▸ Work to be completed: Lift out all lines below that contain "from".

━━━━━ Records supplied

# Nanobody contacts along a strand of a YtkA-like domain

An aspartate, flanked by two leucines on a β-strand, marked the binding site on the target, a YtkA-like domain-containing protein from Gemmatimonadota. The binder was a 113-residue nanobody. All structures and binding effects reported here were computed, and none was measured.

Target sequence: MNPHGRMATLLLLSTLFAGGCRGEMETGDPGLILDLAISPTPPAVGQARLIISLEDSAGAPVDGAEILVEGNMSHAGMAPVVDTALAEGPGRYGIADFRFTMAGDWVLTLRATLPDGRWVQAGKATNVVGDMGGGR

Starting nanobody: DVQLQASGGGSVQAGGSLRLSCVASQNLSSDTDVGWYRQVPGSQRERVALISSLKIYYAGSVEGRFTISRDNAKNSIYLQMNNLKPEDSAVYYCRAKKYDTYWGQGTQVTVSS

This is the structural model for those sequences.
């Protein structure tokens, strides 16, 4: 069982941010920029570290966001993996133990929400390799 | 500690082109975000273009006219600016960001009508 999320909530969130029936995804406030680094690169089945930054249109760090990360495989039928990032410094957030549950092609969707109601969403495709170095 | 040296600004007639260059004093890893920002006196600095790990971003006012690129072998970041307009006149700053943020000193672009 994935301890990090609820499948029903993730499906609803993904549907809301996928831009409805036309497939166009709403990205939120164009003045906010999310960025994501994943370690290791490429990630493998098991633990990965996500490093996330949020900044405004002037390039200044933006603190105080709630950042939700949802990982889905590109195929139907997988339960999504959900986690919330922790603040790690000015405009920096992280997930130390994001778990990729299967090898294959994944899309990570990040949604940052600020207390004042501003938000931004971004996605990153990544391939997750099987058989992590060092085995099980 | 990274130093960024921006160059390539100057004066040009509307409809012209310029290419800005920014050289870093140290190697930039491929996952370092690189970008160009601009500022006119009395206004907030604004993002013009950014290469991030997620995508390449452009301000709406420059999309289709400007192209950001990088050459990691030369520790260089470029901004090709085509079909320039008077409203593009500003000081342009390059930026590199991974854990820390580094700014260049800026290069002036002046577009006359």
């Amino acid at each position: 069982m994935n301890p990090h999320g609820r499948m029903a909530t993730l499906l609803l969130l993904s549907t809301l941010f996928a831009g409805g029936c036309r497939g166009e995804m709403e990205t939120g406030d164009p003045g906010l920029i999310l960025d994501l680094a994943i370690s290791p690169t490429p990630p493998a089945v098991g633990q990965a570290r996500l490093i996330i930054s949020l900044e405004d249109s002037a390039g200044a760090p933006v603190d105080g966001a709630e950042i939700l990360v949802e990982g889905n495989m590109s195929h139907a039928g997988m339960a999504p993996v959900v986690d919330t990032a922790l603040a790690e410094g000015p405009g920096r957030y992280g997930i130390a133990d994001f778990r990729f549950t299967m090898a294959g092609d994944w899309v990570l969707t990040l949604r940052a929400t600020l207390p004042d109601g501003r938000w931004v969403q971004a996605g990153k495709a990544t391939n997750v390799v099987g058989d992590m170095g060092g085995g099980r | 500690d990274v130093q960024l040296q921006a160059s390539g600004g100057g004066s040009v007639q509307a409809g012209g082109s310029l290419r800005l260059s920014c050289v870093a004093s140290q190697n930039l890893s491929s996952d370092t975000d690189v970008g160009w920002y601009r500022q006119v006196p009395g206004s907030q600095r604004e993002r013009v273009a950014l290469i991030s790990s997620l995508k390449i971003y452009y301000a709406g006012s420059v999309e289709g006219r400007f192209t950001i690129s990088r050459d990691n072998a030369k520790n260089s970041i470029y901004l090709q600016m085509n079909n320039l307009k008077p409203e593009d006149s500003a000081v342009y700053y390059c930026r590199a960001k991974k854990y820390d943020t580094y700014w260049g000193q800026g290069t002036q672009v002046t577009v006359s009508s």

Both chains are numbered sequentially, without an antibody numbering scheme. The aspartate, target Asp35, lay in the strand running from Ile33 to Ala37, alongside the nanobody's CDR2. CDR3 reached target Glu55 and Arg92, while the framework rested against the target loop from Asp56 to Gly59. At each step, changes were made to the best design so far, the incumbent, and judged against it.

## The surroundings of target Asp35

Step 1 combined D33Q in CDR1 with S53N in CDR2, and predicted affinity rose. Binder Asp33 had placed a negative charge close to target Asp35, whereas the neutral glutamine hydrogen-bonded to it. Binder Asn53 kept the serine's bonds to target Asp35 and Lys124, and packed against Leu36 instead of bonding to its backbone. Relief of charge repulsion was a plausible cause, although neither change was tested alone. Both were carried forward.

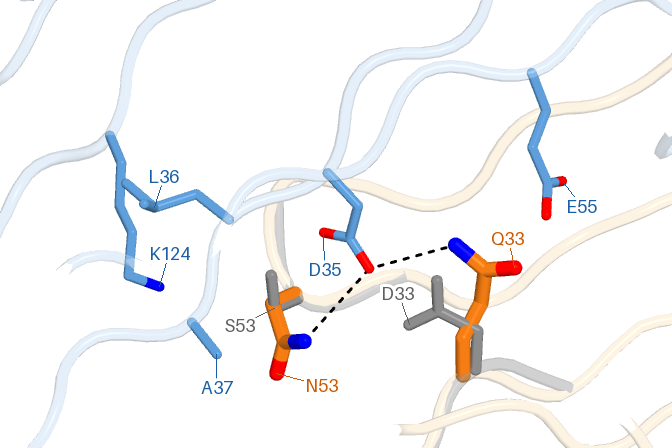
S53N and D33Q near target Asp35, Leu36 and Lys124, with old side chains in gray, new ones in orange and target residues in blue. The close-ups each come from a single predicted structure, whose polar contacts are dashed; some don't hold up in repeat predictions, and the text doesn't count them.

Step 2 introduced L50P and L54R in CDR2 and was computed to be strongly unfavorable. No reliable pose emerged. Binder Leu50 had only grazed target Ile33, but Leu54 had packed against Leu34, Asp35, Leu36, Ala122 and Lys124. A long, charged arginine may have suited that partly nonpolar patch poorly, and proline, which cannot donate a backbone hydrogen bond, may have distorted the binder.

━━━━━━━━━━

▸ Solution below:
An aspartate, flanked by two leucines on a β-strand, marked the binding site on the target, a YtkA-like domain-containing protein from Gemmatimonadota. The binder was a 113-residue nanobody. All structures and binding effects reported here were computed, and none was measured.
Both chains are numbered sequentially, without an antibody numbering scheme. The aspartate, target Asp35, lay in the strand running from Ile33 to Ala37, alongside the nanobody's CDR2. CDR3 reached target Glu55 and Arg92, while the framework rested against the target loop from Asp56 to Gly59. At each step, changes were made to the best design so far, the incumbent, and judged against it.
S53N and D33Q near target Asp35, Leu36 and Lys124, with old side chains in gray, new ones in orange and target residues in blue. The close-ups each come from a single predicted structure, whose polar contacts are dashed; some don't hold up in repeat predictions, and the text doesn't count them.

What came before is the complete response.